Drama Wimbledon: Noskova Bangkit dari Mimpi Buruk, Juara di Tengah Kenangan Ibu
Baca dalam 60 detik
- Petenis Ceko Linda Noskova sukses merebut gelar Wimbledon pertamanya setelah menaklukkan rekan senegara Karolina Muchova dalam final tiga set yang menegangkan.
- Noskova nyaris kehilangan gelar setelah gagal memanfaatkan lima match point di set kedua, namun mampu bangkit dan menutup laga dengan kemenangan 6-2, 5-7, 6-3.
- Kemenangan ini mengukuhkan dominasi Ceko di Wimbledon dan membawa Noskova ke peringkat 7 dunia, sekaligus menjadi momen emosional karena ia mendedikasikan gelar untuk sang ibu yang meninggal dua tahun lalu.

Final tunggal putri Wimbledon 2025 menyajikan drama yang tak terlupakan. Linda Noskova, petenis muda Ceko berusia 21 tahun, berhasil mengangkat trofi Venus Rosewater Dish setelah melalui pertarungan sengit melawan sahabatnya sendiri, Karolina Muchova. Noskova menang 6-2, 5-7, 6-3 dalam laga yang berlangsung di Centre Court, All England Club, London.
Pertandingan berjalan penuh kejutan. Noskova tampil dominan di set pertama dan unggul 5-2 di set kedua, hanya berselang dua game dari kemenangan. Namun, Muchova yang berstatus unggulan ke-10 menunjukkan kegigihan luar biasa dengan merebut lima game beruntun untuk memaksakan set penentuan. Noskova kehilangan lima championship point sebelum akhirnya mampu mengendalikan emosi dan menyegel kemenangan.

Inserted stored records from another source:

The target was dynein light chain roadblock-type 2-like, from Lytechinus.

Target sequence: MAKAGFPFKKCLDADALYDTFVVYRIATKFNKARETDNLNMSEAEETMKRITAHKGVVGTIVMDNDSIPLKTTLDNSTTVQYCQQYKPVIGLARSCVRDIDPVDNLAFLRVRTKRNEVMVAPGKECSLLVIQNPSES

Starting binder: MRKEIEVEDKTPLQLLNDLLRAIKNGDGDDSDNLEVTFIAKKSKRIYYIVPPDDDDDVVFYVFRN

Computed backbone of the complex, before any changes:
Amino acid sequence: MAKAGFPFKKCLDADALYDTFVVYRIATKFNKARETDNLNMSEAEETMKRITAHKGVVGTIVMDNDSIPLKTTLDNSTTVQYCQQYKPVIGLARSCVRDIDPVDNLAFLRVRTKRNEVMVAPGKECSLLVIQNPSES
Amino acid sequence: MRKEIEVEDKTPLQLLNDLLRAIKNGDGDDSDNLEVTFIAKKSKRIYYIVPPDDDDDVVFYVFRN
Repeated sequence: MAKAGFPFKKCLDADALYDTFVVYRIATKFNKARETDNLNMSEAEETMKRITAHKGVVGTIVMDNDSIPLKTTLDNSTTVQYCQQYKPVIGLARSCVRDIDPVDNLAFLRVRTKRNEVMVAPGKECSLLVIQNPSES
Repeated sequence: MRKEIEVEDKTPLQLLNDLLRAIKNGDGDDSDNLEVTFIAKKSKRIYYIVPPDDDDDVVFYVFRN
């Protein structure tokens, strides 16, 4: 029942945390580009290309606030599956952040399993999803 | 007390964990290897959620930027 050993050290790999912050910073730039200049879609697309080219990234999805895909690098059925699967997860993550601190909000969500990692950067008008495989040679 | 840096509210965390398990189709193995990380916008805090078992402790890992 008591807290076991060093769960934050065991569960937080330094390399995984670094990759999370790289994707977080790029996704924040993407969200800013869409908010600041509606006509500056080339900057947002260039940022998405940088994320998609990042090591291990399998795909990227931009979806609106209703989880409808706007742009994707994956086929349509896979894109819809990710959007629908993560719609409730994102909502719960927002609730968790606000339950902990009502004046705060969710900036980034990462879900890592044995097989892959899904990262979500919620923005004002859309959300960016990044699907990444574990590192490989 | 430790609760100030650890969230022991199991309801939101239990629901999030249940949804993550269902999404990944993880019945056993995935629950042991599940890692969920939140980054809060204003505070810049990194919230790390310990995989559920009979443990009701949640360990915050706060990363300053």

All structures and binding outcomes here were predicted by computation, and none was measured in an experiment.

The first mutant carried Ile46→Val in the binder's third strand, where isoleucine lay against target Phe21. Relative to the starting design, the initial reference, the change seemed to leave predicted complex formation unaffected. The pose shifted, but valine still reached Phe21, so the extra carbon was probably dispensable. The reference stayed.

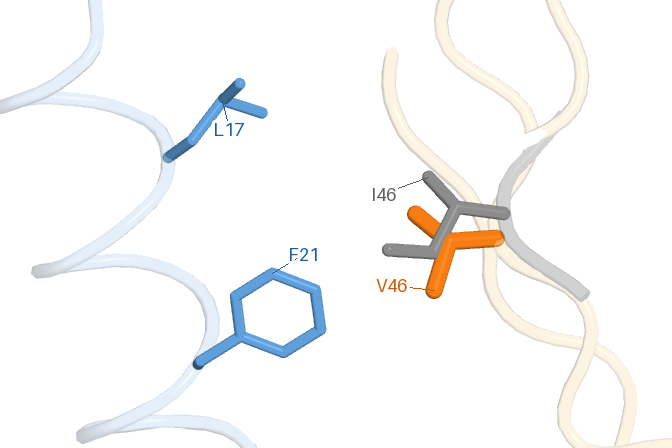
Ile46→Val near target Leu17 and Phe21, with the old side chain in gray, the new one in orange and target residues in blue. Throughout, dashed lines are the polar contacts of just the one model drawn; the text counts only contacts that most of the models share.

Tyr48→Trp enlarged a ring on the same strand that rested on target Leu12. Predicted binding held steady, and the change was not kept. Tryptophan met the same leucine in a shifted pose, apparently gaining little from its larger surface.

“Ini terasa luar biasa. Secara fisik dan mental sangat berat—tidak pernah mudah untuk mendapatkan poin terakhir,” ujar Noskova dalam wawancara di lapangan. Ia juga menyapa Muchova, “Kamu membuat segalanya begitu sulit bagiku. Aku senang bisa menjalani final Grand Slam pertamaku bersamamu. Kita telah membuat sejarah hari ini.”
Momen paling emosional terjadi saat Noskova menyampaikan pidato kemenangan. Ia memberikan penghormatan kepada ayahnya yang hadir, serta mengenang ibunya, Ivana, yang meninggal pada malam sebelum Wimbledon dua tahun lalu. “Ada satu orang lagi yang ingin kuucapkan terima kasih. Ibuku. Aku tidak akan berada di sini tanpanya,” kata Noskova sambil meneteskan air mata. Ia kemudian meniupkan ciuman ke langit, disambut tepuk tangan meriah penonton.
Kemenangan ini menegaskan kembali tradisi tenis Ceko yang kuat. Legenda hidup Martina Navratilova, peraih sembilan gelar tunggal Wimbledon, serta idola Noskova, Petra Kvitova, turut menyaksikan dari tribun. Noskova sendiri sudah lama disebut sebagai bakat masa depan. Ia menjadi pemain termuda di dalam 100 besar dunia pada 2022 dan mencapai perempat final Australia Terbuka 2024. Namun, konsistensi di Grand Slam sempat menjadi tantangan hingga ia merasa “nyaman” di rumput Wimbledon setelah mencapai babak keempat tahun lalu.
Persiapan Noskova untuk turnamen ini juga matang. Ia memenangi gelar Berlin bulan lalu, yang memberinya kepercayaan diri. Namun, perjalanannya di Wimbledon tidak mulus. Di babak ketiga, ia harus bangkit dari posisi match point melawan Sorana Cirstea dari Rumania. Kemampuan mental yang ia tunjukkan di final membuktikan bahwa ia pantas menjadi juara.
Bagi Muchova, kekalahan ini tentu pahit. Namun, ia tetap menunjukkan sportivitas tinggi. “Sulit mencari kata-kata, tapi aku akan mulai dengan Linda—mantan temanku,” canda Muchova. “Cara kamu menghadapi tekanan dan bermain sungguh luar biasa. Kamu pantas menang.” Keduanya juga merupakan pasangan ganda putri untuk Olimpiade Paris 2024, menambah dimensi persahabatan dalam rivalitas ini.
Ke depan, dengan gelar Grand Slam pertama di tangan, Noskova diprediksi akan menjadi ancaman serius di turnamen-turnamen besar berikutnya. Mampukah ia mempertahankan konsistensi dan menyaingi dominasi petenis seperti Iga Swiatek atau Aryna Sabalenka? Atau akankah Muchova bangkit kembali setelah cedera dan kegagalan di final? Yang jelas, tenis putri kembali memiliki bintang baru yang lahir dari drama dan air mata di lapangan rumput suci Wimbledon.